BEGIN

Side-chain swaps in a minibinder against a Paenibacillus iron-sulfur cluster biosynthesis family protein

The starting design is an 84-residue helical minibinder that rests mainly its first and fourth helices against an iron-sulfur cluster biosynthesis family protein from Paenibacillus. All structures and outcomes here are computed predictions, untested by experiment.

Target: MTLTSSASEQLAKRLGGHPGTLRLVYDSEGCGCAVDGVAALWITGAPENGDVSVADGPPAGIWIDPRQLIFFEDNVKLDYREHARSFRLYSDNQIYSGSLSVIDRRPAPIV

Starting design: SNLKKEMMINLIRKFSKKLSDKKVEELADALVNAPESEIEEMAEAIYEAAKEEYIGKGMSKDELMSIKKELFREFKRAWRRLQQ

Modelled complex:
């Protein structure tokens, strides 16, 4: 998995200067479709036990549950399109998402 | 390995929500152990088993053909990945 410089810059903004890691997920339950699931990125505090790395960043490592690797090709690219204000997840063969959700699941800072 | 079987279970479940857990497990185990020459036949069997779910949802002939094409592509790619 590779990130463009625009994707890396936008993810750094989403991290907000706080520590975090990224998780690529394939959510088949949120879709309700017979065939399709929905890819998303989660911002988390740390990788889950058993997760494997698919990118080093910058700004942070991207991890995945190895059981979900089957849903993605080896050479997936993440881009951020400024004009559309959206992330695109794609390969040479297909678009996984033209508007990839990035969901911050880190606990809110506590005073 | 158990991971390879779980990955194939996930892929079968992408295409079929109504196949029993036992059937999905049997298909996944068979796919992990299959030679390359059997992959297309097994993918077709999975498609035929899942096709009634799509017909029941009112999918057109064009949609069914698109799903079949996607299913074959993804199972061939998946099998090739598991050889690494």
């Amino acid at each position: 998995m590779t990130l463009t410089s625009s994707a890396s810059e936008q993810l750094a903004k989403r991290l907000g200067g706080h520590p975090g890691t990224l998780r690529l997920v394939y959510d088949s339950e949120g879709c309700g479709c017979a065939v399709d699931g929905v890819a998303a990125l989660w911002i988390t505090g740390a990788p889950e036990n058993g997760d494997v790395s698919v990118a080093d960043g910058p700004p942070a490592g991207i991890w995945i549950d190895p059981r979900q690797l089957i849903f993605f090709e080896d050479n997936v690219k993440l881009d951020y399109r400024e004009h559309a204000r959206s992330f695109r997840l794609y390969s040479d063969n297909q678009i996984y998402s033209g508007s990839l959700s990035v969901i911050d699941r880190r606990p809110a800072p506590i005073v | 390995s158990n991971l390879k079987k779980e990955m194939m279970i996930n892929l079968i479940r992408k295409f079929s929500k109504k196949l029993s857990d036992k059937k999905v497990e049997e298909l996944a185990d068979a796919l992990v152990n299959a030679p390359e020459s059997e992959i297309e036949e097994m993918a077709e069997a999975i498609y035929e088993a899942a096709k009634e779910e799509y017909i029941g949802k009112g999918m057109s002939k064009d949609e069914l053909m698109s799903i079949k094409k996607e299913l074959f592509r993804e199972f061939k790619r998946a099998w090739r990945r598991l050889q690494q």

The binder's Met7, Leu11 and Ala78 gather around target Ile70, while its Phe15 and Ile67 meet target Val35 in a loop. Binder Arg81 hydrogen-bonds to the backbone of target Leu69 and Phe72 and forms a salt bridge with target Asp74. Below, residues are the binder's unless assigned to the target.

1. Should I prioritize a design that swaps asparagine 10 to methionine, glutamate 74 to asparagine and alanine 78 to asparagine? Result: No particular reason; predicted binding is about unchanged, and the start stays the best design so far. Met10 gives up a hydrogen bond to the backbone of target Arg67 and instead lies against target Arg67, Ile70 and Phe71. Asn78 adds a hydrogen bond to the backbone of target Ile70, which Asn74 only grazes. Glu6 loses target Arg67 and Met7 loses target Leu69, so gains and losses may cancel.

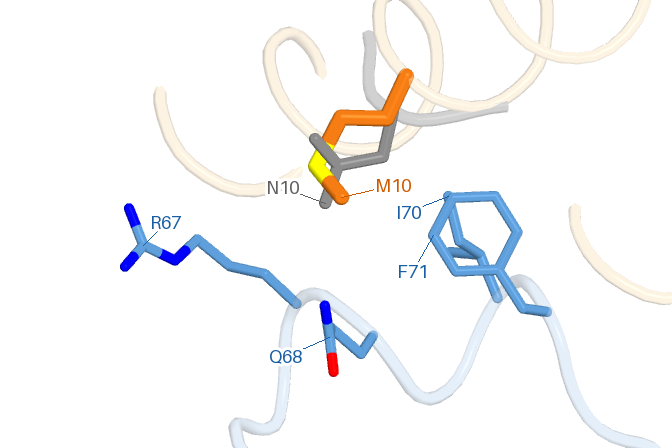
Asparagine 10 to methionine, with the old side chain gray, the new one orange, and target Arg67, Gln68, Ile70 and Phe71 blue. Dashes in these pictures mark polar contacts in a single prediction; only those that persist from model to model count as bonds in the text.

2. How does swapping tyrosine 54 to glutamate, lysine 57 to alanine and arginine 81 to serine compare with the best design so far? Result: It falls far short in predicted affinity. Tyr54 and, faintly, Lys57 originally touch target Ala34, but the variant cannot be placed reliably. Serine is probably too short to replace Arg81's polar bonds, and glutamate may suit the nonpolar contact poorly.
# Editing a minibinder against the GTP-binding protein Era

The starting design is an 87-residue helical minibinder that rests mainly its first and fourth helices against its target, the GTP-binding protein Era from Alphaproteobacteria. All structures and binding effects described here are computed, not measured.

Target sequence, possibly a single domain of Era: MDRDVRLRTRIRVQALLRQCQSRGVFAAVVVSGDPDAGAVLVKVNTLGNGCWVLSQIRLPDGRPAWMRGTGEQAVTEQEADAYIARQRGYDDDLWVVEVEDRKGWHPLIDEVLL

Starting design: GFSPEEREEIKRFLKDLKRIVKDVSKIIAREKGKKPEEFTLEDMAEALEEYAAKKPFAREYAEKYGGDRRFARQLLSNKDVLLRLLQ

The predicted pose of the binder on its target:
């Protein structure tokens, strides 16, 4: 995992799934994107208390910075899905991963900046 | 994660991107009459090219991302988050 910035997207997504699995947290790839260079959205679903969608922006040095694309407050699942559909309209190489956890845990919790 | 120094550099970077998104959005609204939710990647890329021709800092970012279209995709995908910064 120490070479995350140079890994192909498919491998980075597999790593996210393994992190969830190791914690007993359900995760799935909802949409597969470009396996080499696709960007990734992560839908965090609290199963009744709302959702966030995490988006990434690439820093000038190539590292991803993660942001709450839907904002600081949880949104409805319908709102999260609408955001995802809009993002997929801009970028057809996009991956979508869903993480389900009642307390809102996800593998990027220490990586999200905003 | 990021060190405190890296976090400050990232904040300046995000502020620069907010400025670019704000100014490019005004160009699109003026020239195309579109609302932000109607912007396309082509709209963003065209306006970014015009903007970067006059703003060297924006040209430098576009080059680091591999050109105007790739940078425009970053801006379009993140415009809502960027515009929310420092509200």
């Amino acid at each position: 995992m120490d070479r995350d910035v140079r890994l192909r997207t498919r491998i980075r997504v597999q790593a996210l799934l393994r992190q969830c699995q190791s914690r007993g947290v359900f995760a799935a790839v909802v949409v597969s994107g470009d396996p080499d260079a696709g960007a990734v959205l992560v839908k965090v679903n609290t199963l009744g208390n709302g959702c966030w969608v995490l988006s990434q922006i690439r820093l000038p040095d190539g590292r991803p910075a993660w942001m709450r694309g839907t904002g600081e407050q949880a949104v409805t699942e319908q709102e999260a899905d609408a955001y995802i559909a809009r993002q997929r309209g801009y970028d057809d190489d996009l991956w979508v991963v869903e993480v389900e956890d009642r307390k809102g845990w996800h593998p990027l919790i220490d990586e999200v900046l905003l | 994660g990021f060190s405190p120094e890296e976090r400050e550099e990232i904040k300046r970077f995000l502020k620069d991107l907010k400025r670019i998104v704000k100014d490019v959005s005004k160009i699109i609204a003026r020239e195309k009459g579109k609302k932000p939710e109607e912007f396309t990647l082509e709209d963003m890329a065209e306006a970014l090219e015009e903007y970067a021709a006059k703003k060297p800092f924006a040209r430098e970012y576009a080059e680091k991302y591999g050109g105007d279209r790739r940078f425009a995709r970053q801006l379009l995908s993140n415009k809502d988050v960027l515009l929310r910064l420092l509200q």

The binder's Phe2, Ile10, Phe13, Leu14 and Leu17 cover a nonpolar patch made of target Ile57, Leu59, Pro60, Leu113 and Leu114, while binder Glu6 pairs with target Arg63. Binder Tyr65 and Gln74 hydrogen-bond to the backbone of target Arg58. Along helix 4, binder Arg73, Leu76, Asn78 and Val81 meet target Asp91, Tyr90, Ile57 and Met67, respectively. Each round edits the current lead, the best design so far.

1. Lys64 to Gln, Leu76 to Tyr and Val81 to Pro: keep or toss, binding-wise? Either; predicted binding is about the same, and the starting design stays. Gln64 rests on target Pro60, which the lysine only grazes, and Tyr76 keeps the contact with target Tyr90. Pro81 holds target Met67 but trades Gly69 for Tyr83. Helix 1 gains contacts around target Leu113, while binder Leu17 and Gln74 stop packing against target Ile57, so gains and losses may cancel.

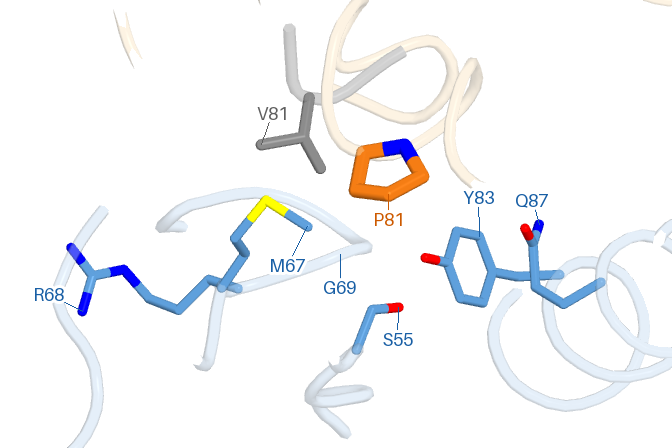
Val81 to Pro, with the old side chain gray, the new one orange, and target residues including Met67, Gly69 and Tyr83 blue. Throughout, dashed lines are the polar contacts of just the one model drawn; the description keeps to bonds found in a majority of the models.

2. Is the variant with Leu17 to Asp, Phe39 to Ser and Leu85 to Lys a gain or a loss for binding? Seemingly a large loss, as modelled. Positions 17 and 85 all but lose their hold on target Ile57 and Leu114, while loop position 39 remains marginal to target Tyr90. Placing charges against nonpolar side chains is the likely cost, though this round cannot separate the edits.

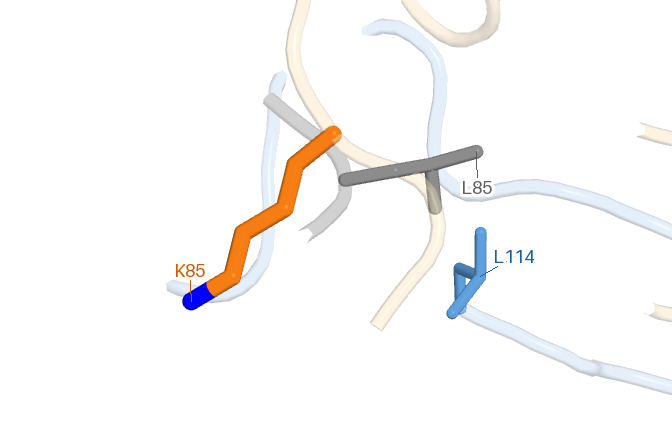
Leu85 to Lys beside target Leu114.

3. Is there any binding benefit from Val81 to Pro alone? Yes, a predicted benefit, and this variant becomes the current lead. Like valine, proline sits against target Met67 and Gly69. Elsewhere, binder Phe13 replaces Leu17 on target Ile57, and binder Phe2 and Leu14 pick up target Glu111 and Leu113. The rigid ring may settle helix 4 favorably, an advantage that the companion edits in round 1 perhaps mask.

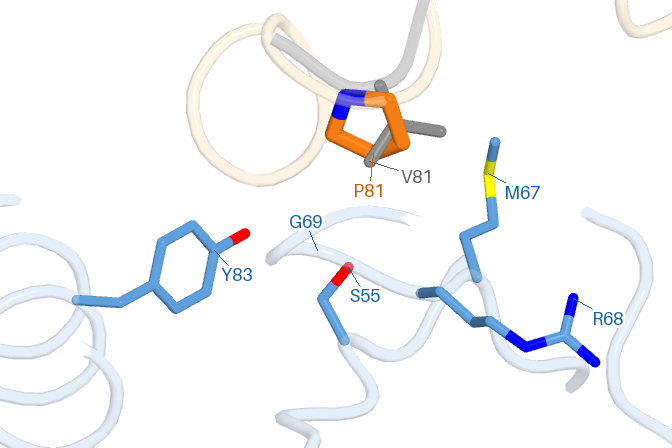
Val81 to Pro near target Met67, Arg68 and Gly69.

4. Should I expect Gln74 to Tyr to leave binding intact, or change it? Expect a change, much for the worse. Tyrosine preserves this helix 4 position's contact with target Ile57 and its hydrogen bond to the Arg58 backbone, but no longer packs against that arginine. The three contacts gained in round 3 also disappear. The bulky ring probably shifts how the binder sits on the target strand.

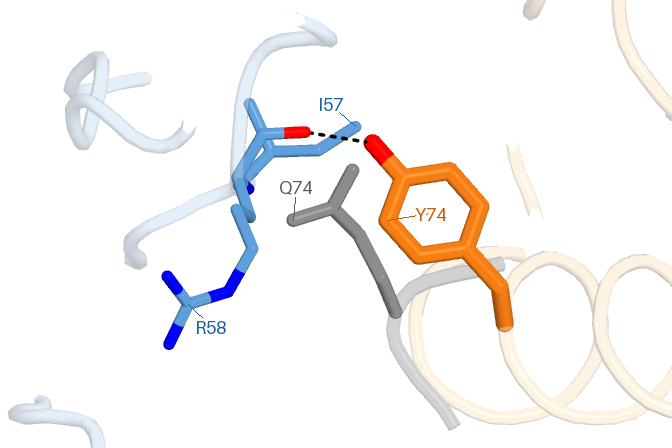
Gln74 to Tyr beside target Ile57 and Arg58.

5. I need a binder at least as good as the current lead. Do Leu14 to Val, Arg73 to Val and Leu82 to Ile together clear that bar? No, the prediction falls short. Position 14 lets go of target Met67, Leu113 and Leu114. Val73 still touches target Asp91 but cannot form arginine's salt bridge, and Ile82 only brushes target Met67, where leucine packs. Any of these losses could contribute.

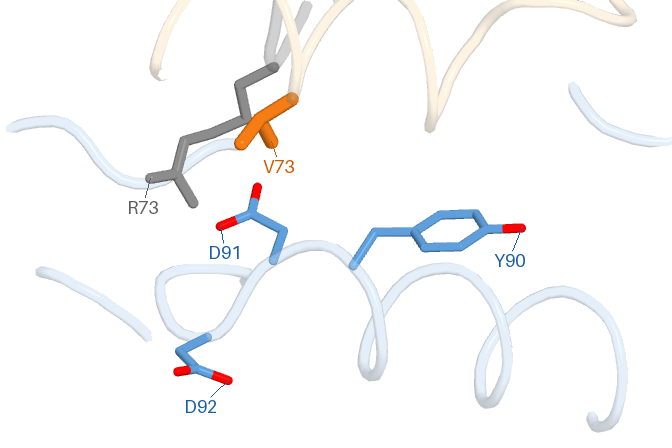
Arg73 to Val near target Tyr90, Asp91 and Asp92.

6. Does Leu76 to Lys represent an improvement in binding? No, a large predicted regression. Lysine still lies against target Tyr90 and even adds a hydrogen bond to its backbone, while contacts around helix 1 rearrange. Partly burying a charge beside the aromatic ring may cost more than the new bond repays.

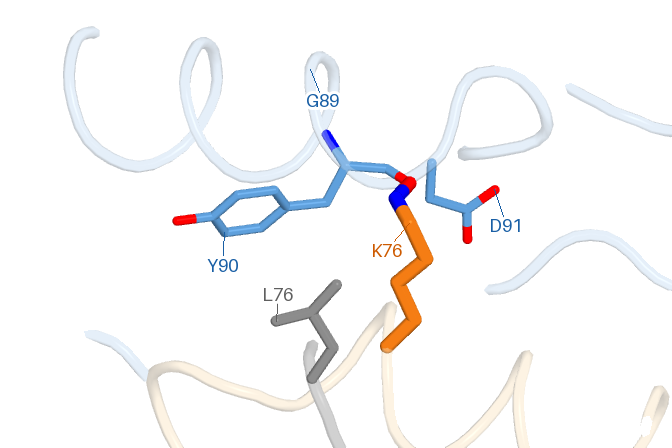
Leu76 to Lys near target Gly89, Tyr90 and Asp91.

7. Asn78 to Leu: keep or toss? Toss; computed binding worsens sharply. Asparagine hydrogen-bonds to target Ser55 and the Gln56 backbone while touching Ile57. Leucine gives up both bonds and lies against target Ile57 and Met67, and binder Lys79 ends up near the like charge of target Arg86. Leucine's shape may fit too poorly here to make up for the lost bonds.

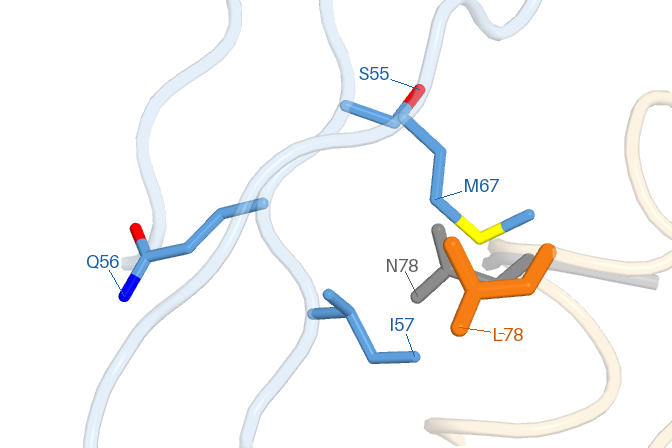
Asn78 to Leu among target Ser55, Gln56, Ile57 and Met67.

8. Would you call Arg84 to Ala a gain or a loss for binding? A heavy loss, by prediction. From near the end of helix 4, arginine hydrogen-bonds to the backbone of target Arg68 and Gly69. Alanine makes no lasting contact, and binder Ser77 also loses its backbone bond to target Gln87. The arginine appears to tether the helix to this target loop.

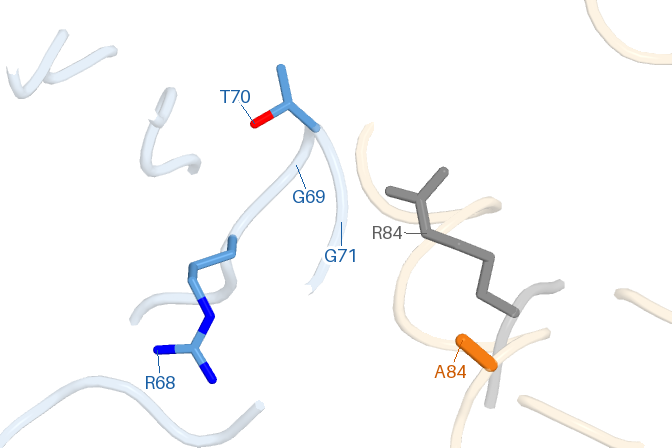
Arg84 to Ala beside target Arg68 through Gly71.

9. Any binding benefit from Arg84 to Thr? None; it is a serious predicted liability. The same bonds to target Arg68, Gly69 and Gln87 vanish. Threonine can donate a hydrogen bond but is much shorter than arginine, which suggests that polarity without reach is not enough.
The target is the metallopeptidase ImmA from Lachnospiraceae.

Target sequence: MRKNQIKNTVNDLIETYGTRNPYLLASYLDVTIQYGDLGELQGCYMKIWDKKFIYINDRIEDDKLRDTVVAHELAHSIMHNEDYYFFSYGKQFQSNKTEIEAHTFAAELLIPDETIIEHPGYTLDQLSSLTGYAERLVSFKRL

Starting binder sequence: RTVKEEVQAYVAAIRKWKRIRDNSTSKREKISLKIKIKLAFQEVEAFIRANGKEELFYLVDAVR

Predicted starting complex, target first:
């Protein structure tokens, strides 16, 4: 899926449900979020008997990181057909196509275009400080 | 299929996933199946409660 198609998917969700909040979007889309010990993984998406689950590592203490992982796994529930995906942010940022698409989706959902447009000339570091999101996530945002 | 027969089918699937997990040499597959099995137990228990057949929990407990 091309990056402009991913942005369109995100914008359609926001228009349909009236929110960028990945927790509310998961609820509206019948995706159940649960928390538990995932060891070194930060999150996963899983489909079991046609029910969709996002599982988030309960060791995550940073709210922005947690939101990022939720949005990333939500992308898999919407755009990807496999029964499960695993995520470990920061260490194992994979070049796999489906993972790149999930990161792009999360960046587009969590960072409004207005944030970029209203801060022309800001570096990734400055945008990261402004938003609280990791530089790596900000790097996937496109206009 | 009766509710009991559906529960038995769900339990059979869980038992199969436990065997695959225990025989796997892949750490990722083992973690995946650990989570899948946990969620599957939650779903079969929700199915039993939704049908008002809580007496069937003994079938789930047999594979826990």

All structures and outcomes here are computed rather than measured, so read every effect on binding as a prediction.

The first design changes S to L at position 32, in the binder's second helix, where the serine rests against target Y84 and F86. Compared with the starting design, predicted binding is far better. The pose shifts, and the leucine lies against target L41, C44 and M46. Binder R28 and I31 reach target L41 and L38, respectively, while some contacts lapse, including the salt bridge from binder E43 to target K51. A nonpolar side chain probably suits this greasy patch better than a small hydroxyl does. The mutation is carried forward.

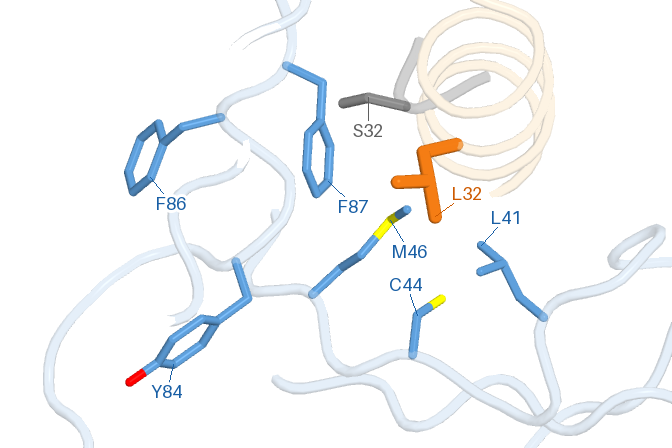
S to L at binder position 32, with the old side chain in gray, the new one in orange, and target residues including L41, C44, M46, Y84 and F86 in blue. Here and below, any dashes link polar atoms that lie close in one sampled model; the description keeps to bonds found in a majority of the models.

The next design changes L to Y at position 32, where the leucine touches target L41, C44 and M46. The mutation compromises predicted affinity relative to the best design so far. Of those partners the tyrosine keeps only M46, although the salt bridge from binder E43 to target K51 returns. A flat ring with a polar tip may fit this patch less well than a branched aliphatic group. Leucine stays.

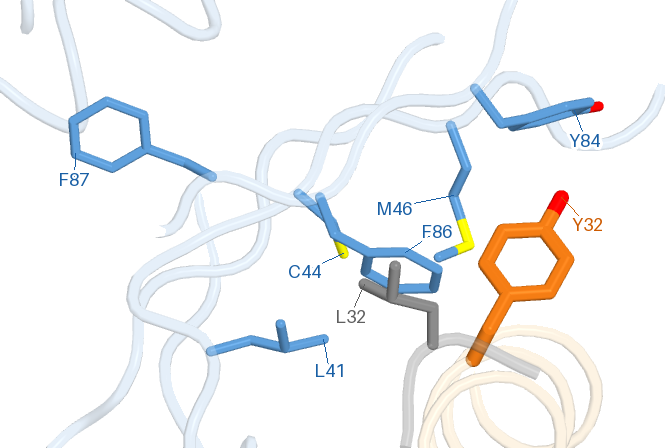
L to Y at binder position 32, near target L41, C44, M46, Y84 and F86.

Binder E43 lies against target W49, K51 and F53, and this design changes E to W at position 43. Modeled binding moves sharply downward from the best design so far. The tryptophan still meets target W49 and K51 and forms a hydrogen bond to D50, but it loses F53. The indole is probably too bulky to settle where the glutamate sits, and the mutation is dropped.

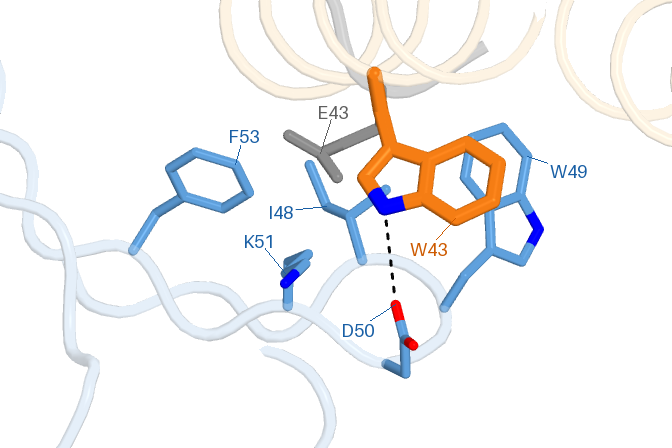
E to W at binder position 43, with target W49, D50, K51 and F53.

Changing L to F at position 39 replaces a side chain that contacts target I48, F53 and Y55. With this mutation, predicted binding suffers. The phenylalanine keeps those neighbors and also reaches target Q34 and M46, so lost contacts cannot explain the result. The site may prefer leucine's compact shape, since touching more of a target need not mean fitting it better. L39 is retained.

END

The task => All that should be written out is the stretch of lines above between the one holding "Target sequence, possibly" and the one holding "16, 4: 995992799934994107208390910075899905991963900046", inclusive, exactly as given.

Response area =>
Target sequence, possibly a single domain of Era: MDRDVRLRTRIRVQALLRQCQSRGVFAAVVVSGDPDAGAVLVKVNTLGNGCWVLSQIRLPDGRPAWMRGTGEQAVTEQEADAYIARQRGYDDDLWVVEVEDRKGWHPLIDEVLL

Starting design: GFSPEEREEIKRFLKDLKRIVKDVSKIIAREKGKKPEEFTLEDMAEALEEYAAKKPFAREYAEKYGGDRRFARQLLSNKDVLLRLLQ

The predicted pose of the binder on its target:
């Protein structure tokens, strides 16, 4: 995992799934994107208390910075899905991963900046 | 994660991107009459090219991302988050 910035997207997504699995947290790839260079959205679903969608922006040095694309407050699942559909309209190489956890845990919790 | 120094550099970077998104959005609204939710990647890329021709800092970012279209995709995908910064 120490070479995350140079890994192909498919491998980075597999790593996210393994992190969830190791914690007993359900995760799935909802949409597969470009396996080499696709960007990734992560839908965090609290199963009744709302959702966030995490988006990434690439820093000038190539590292991803993660942001709450839907904002600081949880949104409805319908709102999260609408955001995802809009993002997929801009970028057809996009991956979508869903993480389900009642307390809102996800593998990027220490990586999200905003 | 990021060190405190890296976090400050990232904040300046995000502020620069907010400025670019704000100014490019005004160009699109003026020239195309579109609302932000109607912007396309082509709209963003065209306006970014015009903007970067006059703003060297924006040209430098576009080059680091591999050109105007790739940078425009970053801006379009993140415009809502960027515009929310420092509200």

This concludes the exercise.